Instructions to follow:
Provide again, from the entries below, every line from the one containing "Arg9 to Glu and Ile8" through the one containing "Q: Next are", exactly as written, and no other line.

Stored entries
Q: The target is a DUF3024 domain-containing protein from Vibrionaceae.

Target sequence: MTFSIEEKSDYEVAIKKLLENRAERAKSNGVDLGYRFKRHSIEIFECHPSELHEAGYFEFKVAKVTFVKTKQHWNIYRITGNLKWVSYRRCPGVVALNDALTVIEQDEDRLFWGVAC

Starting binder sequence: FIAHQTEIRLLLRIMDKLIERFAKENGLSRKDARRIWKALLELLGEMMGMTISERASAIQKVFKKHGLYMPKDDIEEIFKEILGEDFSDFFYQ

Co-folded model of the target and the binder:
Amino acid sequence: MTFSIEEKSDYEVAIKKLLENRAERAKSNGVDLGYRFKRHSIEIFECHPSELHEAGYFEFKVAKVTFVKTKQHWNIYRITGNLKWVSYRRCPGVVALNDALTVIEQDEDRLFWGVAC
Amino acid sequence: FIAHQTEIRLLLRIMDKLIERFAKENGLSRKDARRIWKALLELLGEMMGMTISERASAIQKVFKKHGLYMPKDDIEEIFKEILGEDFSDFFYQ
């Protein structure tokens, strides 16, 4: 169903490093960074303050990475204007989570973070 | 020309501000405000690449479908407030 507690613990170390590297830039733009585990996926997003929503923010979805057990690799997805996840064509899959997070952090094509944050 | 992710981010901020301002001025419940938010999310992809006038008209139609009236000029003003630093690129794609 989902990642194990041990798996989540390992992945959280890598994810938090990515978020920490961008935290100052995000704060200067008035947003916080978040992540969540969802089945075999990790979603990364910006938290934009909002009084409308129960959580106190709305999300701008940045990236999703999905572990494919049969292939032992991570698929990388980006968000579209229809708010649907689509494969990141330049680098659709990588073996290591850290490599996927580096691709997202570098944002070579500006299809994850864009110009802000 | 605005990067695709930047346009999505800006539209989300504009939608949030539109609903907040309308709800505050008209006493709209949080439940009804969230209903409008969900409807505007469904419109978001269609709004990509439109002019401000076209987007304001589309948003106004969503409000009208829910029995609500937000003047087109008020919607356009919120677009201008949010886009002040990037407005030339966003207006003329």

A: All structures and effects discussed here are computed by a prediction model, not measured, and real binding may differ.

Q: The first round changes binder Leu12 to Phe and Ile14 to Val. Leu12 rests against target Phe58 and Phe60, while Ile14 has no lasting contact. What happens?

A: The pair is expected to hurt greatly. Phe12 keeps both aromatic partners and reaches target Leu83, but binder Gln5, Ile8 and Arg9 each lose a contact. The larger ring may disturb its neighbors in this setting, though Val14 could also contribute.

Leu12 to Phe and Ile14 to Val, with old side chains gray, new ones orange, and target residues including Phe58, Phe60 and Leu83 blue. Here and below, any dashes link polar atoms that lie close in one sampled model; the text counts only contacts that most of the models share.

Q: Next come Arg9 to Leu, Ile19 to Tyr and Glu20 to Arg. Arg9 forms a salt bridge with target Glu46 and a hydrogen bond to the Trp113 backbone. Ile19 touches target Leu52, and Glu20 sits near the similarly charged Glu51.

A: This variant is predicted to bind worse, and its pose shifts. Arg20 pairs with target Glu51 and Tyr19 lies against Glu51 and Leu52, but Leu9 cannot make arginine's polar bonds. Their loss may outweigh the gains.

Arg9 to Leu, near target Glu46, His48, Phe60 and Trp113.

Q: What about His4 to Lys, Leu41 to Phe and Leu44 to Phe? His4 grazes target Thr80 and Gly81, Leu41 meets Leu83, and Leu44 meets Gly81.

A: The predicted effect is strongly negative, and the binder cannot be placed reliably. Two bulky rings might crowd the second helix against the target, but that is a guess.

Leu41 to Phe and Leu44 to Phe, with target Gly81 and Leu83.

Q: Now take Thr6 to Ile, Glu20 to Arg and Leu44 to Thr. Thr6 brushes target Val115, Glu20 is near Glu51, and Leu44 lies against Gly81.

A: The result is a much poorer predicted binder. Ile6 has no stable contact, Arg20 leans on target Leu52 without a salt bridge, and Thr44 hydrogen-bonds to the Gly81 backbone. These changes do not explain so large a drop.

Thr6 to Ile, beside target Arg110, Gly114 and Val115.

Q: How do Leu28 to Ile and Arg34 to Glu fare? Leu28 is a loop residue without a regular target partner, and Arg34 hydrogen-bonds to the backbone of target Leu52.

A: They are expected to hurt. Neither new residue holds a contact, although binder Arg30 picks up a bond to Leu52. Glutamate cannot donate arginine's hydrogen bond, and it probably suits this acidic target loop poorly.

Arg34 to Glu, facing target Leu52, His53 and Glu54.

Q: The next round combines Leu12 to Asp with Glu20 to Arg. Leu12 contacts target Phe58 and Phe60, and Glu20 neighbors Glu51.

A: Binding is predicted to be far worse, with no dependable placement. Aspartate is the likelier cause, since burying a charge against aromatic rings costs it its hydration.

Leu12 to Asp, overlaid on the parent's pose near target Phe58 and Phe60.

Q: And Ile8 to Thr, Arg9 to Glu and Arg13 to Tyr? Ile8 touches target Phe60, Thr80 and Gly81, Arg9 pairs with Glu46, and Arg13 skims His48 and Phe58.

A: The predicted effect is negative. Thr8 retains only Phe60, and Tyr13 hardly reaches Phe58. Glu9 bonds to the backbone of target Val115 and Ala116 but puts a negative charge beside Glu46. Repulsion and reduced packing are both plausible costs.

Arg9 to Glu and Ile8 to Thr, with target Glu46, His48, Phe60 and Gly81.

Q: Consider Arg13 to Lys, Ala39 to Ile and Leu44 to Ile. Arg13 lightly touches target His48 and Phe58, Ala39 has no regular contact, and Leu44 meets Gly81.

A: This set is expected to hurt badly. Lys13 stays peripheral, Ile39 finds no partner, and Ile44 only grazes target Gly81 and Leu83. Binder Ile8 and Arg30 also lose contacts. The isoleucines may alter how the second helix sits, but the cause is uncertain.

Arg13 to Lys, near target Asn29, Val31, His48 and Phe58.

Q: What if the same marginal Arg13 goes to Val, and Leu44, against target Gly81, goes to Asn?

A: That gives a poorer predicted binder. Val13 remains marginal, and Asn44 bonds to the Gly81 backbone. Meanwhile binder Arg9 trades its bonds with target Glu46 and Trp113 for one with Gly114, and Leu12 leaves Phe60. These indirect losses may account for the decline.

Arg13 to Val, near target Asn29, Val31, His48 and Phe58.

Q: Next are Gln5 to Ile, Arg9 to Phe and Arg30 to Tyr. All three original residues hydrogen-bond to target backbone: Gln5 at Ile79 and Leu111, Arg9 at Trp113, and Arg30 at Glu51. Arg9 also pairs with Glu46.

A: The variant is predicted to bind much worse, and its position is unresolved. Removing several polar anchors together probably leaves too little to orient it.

Completed exercise:
Arg9 to Glu and Ile8 to Thr, with target Glu46, His48, Phe60 and Gly81.

Q: Consider Arg13 to Lys, Ala39 to Ile and Leu44 to Ile. Arg13 lightly touches target His48 and Phe58, Ala39 has no regular contact, and Leu44 meets Gly81.

A: This set is expected to hurt badly. Lys13 stays peripheral, Ile39 finds no partner, and Ile44 only grazes target Gly81 and Leu83. Binder Ile8 and Arg30 also lose contacts. The isoleucines may alter how the second helix sits, but the cause is uncertain.

Arg13 to Lys, near target Asn29, Val31, His48 and Phe58.

Q: What if the same marginal Arg13 goes to Val, and Leu44, against target Gly81, goes to Asn?

A: That gives a poorer predicted binder. Val13 remains marginal, and Asn44 bonds to the Gly81 backbone. Meanwhile binder Arg9 trades its bonds with target Glu46 and Trp113 for one with Gly114, and Leu12 leaves Phe60. These indirect losses may account for the decline.

Arg13 to Val, near target Asn29, Val31, His48 and Phe58.

Q: Next are Gln5 to Ile, Arg9 to Phe and Arg30 to Tyr. All three original residues hydrogen-bond to target backbone: Gln5 at Ile79 and Leu111, Arg9 at Trp113, and Arg30 at Glu51. Arg9 also pairs with Glu46.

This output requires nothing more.